-- Data provided follows --

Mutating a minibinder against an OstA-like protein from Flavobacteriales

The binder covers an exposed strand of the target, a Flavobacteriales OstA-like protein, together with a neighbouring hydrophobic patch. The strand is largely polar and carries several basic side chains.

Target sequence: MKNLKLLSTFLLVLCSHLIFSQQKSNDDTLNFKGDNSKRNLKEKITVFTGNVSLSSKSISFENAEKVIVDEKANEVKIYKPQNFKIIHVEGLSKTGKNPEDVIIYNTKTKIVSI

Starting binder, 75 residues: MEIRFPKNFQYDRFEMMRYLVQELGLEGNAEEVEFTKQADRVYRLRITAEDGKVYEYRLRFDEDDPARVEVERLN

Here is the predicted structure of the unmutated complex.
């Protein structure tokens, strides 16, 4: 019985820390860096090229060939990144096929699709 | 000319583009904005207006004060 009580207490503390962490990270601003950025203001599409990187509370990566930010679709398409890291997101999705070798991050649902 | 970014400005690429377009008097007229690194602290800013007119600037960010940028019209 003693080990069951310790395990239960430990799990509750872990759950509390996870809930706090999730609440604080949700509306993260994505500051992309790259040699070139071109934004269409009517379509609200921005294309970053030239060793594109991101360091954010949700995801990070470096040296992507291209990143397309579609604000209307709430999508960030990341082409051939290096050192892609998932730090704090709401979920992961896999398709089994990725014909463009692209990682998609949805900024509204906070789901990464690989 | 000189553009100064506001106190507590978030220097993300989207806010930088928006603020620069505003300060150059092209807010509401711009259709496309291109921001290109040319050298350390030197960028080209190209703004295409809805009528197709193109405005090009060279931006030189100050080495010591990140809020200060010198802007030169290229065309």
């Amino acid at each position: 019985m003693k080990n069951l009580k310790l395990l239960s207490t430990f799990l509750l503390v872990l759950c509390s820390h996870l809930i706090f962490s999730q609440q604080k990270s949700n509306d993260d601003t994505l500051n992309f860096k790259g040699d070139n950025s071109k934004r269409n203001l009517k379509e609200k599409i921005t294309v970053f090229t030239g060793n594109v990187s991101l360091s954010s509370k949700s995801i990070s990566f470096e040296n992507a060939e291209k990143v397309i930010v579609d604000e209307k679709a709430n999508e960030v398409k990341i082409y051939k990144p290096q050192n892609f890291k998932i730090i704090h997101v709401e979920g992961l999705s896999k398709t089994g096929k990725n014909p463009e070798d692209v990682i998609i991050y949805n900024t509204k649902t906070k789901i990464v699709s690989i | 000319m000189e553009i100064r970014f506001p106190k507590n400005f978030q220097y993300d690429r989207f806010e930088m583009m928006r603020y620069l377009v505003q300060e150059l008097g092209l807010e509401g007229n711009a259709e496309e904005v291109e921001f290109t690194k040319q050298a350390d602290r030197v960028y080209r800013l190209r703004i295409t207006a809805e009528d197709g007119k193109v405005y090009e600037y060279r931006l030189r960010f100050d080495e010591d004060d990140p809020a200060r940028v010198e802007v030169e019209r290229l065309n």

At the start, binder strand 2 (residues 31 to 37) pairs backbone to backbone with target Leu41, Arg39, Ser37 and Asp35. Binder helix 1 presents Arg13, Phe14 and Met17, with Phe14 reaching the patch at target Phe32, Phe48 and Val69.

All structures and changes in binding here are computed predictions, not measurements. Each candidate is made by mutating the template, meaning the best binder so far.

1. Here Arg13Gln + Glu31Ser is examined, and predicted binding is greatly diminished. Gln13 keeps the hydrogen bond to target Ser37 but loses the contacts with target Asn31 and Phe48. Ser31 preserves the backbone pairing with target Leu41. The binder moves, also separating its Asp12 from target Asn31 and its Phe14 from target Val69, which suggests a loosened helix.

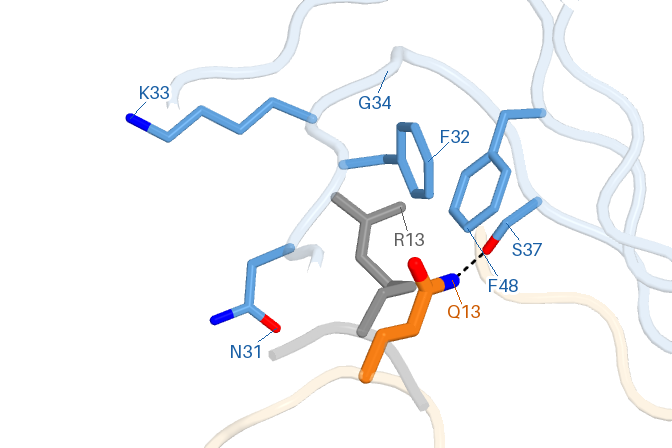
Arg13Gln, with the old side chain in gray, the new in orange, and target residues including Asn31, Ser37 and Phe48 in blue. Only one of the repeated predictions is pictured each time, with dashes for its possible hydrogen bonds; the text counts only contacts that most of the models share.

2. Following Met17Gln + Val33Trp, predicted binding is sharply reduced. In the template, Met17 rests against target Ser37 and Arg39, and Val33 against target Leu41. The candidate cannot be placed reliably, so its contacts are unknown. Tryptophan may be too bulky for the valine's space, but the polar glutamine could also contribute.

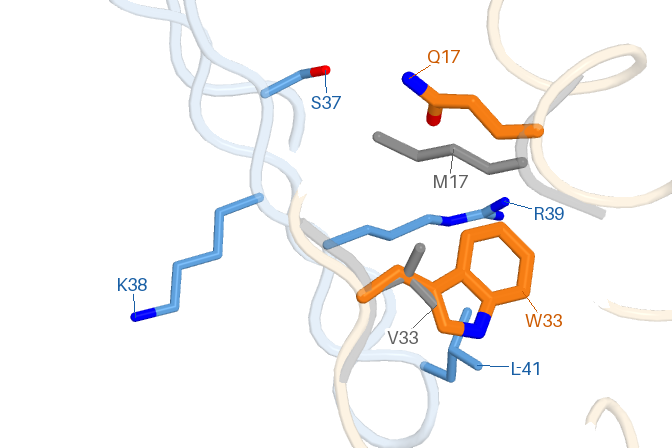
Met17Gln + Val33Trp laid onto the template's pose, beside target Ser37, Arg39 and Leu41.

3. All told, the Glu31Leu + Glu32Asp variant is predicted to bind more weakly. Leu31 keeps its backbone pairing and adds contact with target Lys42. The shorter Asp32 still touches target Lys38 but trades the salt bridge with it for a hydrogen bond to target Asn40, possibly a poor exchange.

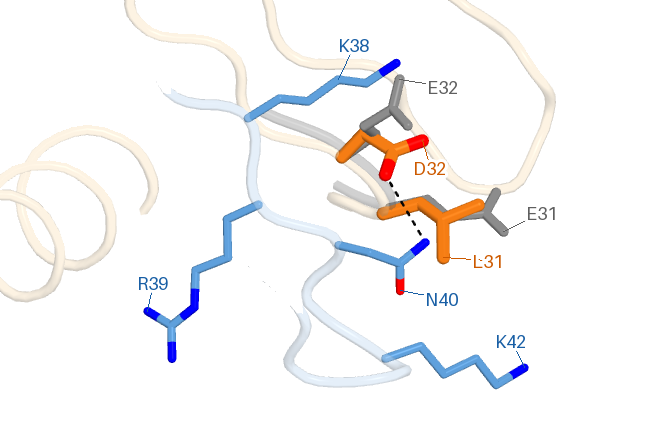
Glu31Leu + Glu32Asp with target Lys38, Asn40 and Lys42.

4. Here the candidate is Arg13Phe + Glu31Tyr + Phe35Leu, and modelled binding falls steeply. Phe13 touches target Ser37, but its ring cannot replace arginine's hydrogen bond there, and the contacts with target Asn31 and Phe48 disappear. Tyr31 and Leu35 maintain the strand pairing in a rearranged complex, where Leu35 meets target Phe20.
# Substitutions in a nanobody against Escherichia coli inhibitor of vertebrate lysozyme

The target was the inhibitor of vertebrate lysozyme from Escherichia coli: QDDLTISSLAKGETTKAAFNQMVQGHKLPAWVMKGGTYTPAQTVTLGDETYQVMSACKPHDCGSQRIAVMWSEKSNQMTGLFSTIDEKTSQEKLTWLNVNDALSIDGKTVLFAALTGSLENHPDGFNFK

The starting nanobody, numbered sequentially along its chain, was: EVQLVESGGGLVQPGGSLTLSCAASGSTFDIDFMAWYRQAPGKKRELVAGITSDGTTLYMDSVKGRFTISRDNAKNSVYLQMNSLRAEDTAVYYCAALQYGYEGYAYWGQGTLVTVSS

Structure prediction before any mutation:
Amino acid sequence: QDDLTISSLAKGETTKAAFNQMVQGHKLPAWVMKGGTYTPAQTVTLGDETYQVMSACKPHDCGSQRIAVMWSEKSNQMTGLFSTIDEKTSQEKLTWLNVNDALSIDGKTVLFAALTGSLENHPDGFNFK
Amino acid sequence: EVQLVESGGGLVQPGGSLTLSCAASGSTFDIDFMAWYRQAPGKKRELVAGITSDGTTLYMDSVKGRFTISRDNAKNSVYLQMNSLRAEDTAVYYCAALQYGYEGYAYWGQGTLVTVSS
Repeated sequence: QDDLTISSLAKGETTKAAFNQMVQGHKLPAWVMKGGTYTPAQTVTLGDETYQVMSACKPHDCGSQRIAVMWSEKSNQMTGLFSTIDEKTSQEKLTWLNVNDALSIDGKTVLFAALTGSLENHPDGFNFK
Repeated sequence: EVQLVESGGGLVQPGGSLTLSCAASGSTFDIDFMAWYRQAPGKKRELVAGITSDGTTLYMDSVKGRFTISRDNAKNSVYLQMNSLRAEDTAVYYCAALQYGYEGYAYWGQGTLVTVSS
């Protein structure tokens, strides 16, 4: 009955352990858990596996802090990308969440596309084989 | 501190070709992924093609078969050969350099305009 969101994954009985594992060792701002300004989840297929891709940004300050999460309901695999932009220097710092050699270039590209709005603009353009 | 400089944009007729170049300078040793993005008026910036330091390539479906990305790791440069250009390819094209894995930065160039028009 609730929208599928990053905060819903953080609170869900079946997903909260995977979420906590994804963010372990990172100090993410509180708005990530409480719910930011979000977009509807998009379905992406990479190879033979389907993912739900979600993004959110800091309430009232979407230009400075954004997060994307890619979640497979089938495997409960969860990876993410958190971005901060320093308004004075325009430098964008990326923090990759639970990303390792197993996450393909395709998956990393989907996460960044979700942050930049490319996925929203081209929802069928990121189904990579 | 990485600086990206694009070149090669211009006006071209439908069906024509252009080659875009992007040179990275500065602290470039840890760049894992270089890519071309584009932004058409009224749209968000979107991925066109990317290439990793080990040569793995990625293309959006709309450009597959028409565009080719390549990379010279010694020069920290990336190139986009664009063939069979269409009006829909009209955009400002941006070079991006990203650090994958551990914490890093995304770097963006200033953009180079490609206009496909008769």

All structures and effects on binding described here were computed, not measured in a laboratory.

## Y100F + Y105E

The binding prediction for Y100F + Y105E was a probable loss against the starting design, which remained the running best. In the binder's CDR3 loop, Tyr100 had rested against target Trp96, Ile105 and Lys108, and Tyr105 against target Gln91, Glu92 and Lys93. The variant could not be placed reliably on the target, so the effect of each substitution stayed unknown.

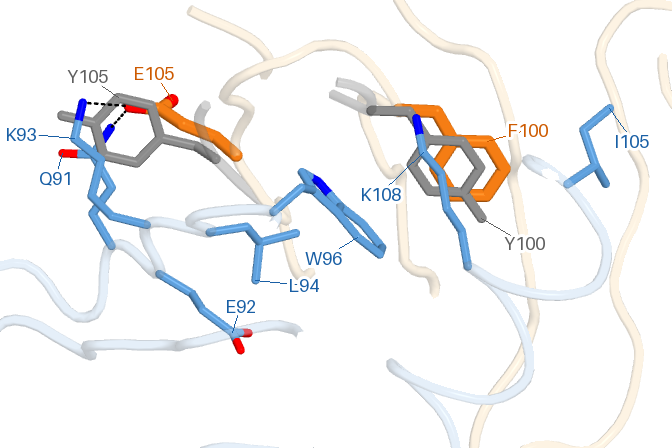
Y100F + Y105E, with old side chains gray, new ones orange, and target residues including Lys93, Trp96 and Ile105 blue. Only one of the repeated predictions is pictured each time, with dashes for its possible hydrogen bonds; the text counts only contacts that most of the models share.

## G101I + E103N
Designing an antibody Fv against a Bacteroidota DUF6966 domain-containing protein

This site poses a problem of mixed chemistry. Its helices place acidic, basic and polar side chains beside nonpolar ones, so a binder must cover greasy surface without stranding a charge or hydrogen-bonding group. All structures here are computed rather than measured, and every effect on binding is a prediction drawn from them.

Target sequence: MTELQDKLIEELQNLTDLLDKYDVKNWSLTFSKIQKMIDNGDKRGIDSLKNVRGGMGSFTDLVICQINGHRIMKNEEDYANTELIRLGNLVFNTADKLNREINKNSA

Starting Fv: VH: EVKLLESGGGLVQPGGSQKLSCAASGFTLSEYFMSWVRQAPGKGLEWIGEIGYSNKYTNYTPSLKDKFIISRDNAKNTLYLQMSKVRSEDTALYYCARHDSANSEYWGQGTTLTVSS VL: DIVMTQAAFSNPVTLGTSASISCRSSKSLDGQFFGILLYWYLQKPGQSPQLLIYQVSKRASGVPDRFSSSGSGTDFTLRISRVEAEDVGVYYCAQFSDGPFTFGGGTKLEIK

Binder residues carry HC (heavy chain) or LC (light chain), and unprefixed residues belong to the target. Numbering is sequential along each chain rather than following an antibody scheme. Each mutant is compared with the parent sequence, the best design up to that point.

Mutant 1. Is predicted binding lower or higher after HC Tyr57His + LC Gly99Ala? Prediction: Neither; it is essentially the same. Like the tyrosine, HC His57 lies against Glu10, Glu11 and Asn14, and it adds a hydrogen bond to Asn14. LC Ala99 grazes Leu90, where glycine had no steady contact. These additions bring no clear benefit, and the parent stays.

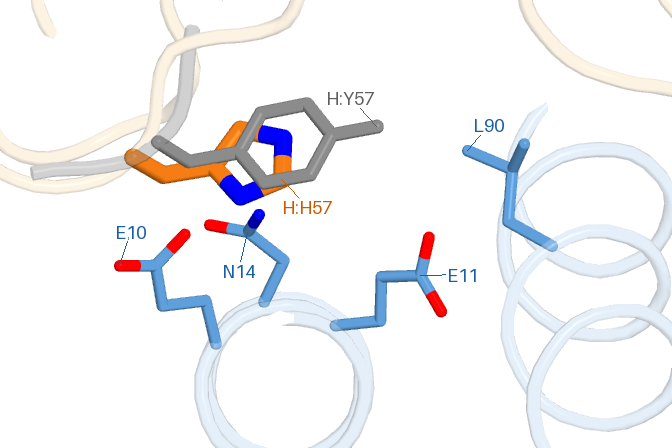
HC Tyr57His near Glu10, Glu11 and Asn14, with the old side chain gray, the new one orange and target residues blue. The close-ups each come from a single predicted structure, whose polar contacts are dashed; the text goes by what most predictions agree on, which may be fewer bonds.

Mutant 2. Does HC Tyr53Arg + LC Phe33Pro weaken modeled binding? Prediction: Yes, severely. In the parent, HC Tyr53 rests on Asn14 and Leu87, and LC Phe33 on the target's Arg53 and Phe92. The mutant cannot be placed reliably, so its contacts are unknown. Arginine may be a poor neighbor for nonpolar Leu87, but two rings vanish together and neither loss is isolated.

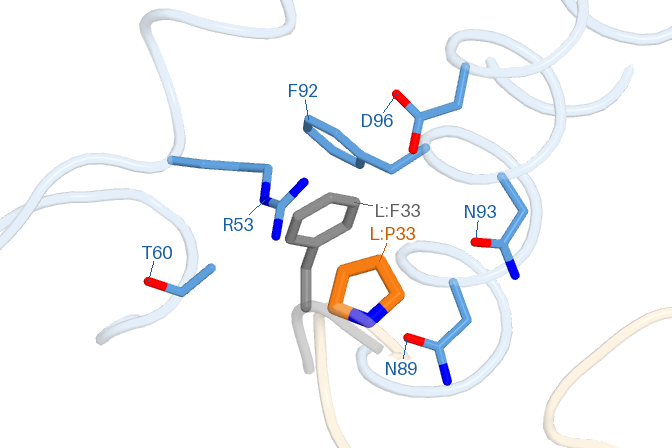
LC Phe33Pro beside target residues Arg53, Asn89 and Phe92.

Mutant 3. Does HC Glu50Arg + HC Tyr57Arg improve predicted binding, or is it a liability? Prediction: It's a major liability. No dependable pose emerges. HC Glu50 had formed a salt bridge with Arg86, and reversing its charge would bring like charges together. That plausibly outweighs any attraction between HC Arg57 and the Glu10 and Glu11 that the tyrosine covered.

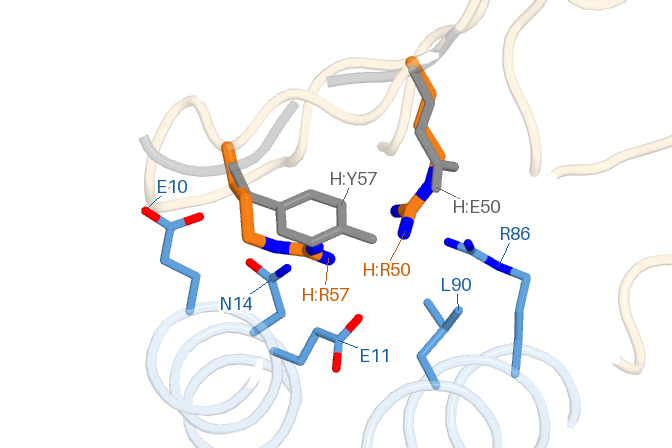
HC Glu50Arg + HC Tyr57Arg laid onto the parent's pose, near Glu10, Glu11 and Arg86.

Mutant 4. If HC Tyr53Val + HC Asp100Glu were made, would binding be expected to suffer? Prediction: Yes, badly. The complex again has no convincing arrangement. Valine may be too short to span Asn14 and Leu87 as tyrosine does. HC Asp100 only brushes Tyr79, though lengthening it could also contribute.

-- Data provided concluded --

§ Directions for this task
Excluding all pictures, print exactly and only the lines from the line with "LC Phe33Pro beside" through the end of the records above, both ends included.

§ Task result
LC Phe33Pro beside target residues Arg53, Asn89 and Phe92.

Mutant 3. Does HC Glu50Arg + HC Tyr57Arg improve predicted binding, or is it a liability? Prediction: It's a major liability. No dependable pose emerges. HC Glu50 had formed a salt bridge with Arg86, and reversing its charge would bring like charges together. That plausibly outweighs any attraction between HC Arg57 and the Glu10 and Glu11 that the tyrosine covered.

HC Glu50Arg + HC Tyr57Arg laid onto the parent's pose, near Glu10, Glu11 and Arg86.

Mutant 4. If HC Tyr53Val + HC Asp100Glu were made, would binding be expected to suffer? Prediction: Yes, badly. The complex again has no convincing arrangement. Valine may be too short to span Asn14 and Leu87 as tyrosine does. HC Asp100 only brushes Tyr79, though lengthening it could also contribute.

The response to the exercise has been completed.